===== INFORMATION SUPPLIED =====

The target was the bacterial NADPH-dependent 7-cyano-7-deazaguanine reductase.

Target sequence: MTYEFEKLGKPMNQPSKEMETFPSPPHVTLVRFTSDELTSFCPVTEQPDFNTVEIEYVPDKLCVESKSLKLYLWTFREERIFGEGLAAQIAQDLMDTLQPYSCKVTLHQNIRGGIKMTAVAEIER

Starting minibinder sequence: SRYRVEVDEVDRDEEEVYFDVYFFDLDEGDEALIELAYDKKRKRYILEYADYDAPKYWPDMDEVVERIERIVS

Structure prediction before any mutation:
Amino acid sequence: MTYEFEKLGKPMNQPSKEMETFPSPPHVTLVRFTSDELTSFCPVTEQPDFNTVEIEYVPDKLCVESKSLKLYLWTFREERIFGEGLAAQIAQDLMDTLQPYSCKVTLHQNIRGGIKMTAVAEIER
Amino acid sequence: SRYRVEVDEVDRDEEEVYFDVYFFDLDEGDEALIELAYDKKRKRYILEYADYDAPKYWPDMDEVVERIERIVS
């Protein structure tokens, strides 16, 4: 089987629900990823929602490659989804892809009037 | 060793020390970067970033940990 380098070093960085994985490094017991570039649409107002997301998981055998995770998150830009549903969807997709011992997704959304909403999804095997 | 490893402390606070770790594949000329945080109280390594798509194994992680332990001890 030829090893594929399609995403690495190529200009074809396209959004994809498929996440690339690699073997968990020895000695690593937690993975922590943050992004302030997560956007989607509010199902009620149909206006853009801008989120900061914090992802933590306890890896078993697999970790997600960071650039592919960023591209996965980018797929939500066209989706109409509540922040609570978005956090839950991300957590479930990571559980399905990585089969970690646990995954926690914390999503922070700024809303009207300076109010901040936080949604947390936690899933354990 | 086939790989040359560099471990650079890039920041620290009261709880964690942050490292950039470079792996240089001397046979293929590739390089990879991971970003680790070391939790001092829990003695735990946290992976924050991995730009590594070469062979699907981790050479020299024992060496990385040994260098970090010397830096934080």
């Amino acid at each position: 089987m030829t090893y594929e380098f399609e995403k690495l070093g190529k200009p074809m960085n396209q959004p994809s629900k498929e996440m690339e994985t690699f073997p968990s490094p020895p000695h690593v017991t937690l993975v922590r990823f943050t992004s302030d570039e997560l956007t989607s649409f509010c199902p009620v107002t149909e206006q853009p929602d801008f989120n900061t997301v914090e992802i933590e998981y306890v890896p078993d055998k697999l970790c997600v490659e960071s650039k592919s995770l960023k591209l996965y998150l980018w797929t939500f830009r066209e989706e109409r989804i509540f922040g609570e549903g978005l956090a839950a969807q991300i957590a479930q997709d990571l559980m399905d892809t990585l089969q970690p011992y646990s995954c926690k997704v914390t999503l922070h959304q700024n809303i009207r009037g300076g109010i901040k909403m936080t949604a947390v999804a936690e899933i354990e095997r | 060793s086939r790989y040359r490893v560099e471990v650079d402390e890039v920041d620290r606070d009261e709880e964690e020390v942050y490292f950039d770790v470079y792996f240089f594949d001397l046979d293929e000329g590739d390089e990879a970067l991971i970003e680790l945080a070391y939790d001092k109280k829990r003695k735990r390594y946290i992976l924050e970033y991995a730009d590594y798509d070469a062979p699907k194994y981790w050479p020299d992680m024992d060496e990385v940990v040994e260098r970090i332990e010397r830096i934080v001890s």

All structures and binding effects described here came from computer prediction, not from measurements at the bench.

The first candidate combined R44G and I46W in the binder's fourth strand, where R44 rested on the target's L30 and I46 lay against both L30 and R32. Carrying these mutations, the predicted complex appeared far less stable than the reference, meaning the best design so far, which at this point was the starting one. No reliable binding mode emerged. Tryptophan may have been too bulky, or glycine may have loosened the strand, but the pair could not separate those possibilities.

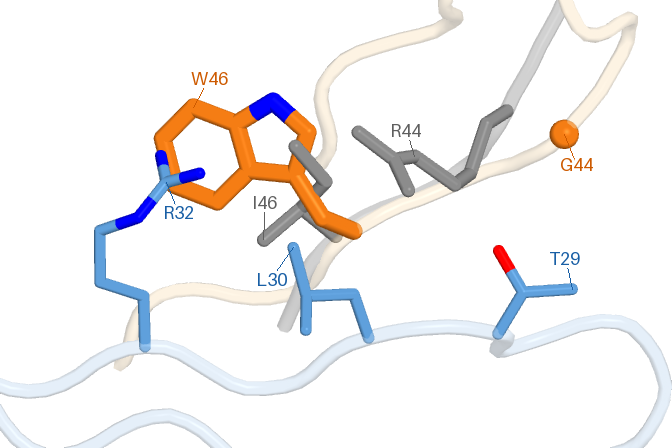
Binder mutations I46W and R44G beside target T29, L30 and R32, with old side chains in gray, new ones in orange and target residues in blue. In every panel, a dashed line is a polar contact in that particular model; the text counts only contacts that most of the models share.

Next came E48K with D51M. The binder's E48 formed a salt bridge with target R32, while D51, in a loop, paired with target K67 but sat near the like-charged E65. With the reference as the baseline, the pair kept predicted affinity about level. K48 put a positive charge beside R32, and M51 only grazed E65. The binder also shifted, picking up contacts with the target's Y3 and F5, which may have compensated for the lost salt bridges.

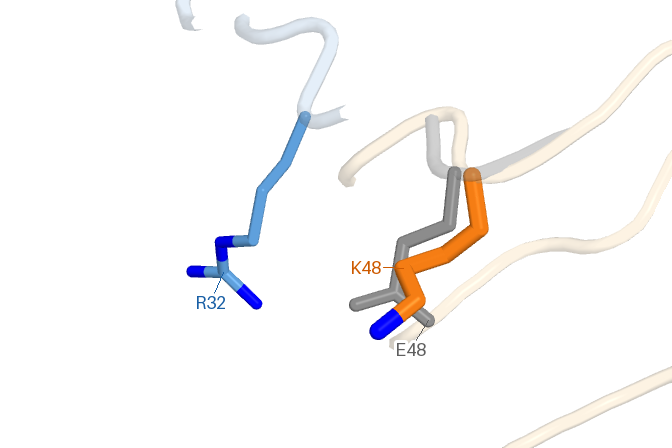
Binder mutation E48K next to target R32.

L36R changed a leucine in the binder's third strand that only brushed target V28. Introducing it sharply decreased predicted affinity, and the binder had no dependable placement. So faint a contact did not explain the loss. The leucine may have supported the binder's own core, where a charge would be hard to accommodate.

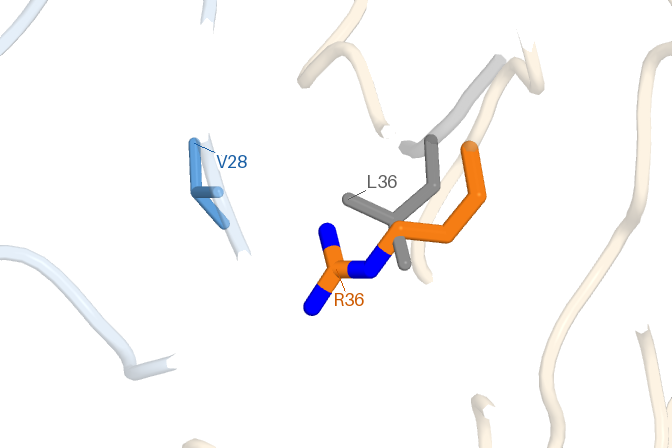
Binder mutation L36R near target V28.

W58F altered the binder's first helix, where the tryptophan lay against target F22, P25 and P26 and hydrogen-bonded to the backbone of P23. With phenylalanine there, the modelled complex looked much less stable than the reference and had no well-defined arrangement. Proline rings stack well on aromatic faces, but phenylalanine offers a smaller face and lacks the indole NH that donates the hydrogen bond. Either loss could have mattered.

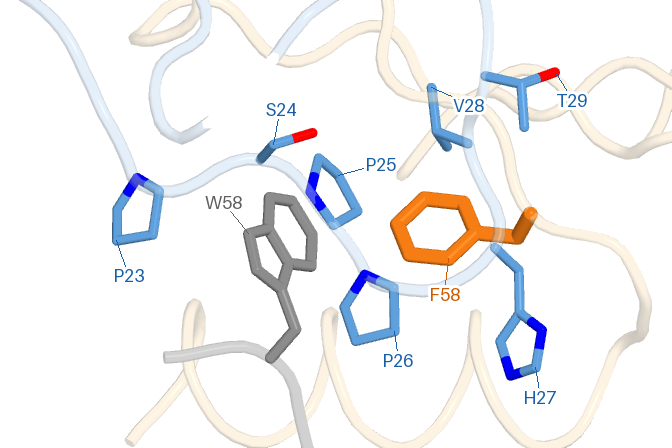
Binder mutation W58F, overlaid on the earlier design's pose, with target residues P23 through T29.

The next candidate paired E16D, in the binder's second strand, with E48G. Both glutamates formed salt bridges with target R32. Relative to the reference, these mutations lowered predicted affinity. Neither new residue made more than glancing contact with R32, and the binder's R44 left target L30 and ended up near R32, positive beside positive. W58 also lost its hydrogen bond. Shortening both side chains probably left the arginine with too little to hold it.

=====

Pictures aside, repeat each entry in full and without change.

The target was the bacterial NADPH-dependent 7-cyano-7-deazaguanine reductase.

Target sequence: MTYEFEKLGKPMNQPSKEMETFPSPPHVTLVRFTSDELTSFCPVTEQPDFNTVEIEYVPDKLCVESKSLKLYLWTFREERIFGEGLAAQIAQDLMDTLQPYSCKVTLHQNIRGGIKMTAVAEIER

Starting minibinder sequence: SRYRVEVDEVDRDEEEVYFDVYFFDLDEGDEALIELAYDKKRKRYILEYADYDAPKYWPDMDEVVERIERIVS

Structure prediction before any mutation:
Amino acid sequence: MTYEFEKLGKPMNQPSKEMETFPSPPHVTLVRFTSDELTSFCPVTEQPDFNTVEIEYVPDKLCVESKSLKLYLWTFREERIFGEGLAAQIAQDLMDTLQPYSCKVTLHQNIRGGIKMTAVAEIER
Amino acid sequence: SRYRVEVDEVDRDEEEVYFDVYFFDLDEGDEALIELAYDKKRKRYILEYADYDAPKYWPDMDEVVERIERIVS
């Protein structure tokens, strides 16, 4: 089987629900990823929602490659989804892809009037 | 060793020390970067970033940990 380098070093960085994985490094017991570039649409107002997301998981055998995770998150830009549903969807997709011992997704959304909403999804095997 | 490893402390606070770790594949000329945080109280390594798509194994992680332990001890 030829090893594929399609995403690495190529200009074809396209959004994809498929996440690339690699073997968990020895000695690593937690993975922590943050992004302030997560956007989607509010199902009620149909206006853009801008989120900061914090992802933590306890890896078993697999970790997600960071650039592919960023591209996965980018797929939500066209989706109409509540922040609570978005956090839950991300957590479930990571559980399905990585089969970690646990995954926690914390999503922070700024809303009207300076109010901040936080949604947390936690899933354990 | 086939790989040359560099471990650079890039920041620290009261709880964690942050490292950039470079792996240089001397046979293929590739390089990879991971970003680790070391939790001092829990003695735990946290992976924050991995730009590594070469062979699907981790050479020299024992060496990385040994260098970090010397830096934080």
């Amino acid at each position: 089987m030829t090893y594929e380098f399609e995403k690495l070093g190529k200009p074809m960085n396209q959004p994809s629900k498929e996440m690339e994985t690699f073997p968990s490094p020895p000695h690593v017991t937690l993975v922590r990823f943050t992004s302030d570039e997560l956007t989607s649409f509010c199902p009620v107002t149909e206006q853009p929602d801008f989120n900061t997301v914090e992802i933590e998981y306890v890896p078993d055998k697999l970790c997600v490659e960071s650039k592919s995770l960023k591209l996965y998150l980018w797929t939500f830009r066209e989706e109409r989804i509540f922040g609570e549903g978005l956090a839950a969807q991300i957590a479930q997709d990571l559980m399905d892809t990585l089969q970690p011992y646990s995954c926690k997704v914390t999503l922070h959304q700024n809303i009207r009037g300076g109010i901040k909403m936080t949604a947390v999804a936690e899933i354990e095997r | 060793s086939r790989y040359r490893v560099e471990v650079d402390e890039v920041d620290r606070d009261e709880e964690e020390v942050y490292f950039d770790v470079y792996f240089f594949d001397l046979d293929e000329g590739d390089e990879a970067l991971i970003e680790l945080a070391y939790d001092k109280k829990r003695k735990r390594y946290i992976l924050e970033y991995a730009d590594y798509d070469a062979p699907k194994y981790w050479p020299d992680m024992d060496e990385v940990v040994e260098r970090i332990e010397r830096i934080v001890s």

All structures and binding effects described here came from computer prediction, not from measurements at the bench.

The first candidate combined R44G and I46W in the binder's fourth strand, where R44 rested on the target's L30 and I46 lay against both L30 and R32. Carrying these mutations, the predicted complex appeared far less stable than the reference, meaning the best design so far, which at this point was the starting one. No reliable binding mode emerged. Tryptophan may have been too bulky, or glycine may have loosened the strand, but the pair could not separate those possibilities.

Binder mutations I46W and R44G beside target T29, L30 and R32, with old side chains in gray, new ones in orange and target residues in blue. In every panel, a dashed line is a polar contact in that particular model; the text counts only contacts that most of the models share.

Next came E48K with D51M. The binder's E48 formed a salt bridge with target R32, while D51, in a loop, paired with target K67 but sat near the like-charged E65. With the reference as the baseline, the pair kept predicted affinity about level. K48 put a positive charge beside R32, and M51 only grazed E65. The binder also shifted, picking up contacts with the target's Y3 and F5, which may have compensated for the lost salt bridges.

Binder mutation E48K next to target R32.

L36R changed a leucine in the binder's third strand that only brushed target V28. Introducing it sharply decreased predicted affinity, and the binder had no dependable placement. So faint a contact did not explain the loss. The leucine may have supported the binder's own core, where a charge would be hard to accommodate.

Binder mutation L36R near target V28.

W58F altered the binder's first helix, where the tryptophan lay against target F22, P25 and P26 and hydrogen-bonded to the backbone of P23. With phenylalanine there, the modelled complex looked much less stable than the reference and had no well-defined arrangement. Proline rings stack well on aromatic faces, but phenylalanine offers a smaller face and lacks the indole NH that donates the hydrogen bond. Either loss could have mattered.

Binder mutation W58F, overlaid on the earlier design's pose, with target residues P23 through T29.

The next candidate paired E16D, in the binder's second strand, with E48G. Both glutamates formed salt bridges with target R32. Relative to the reference, these mutations lowered predicted affinity. Neither new residue made more than glancing contact with R32, and the binder's R44 left target L30 and ended up near R32, positive beside positive. W58 also lost its hydrogen bond. Shortening both side chains probably left the arginine with too little to hold it.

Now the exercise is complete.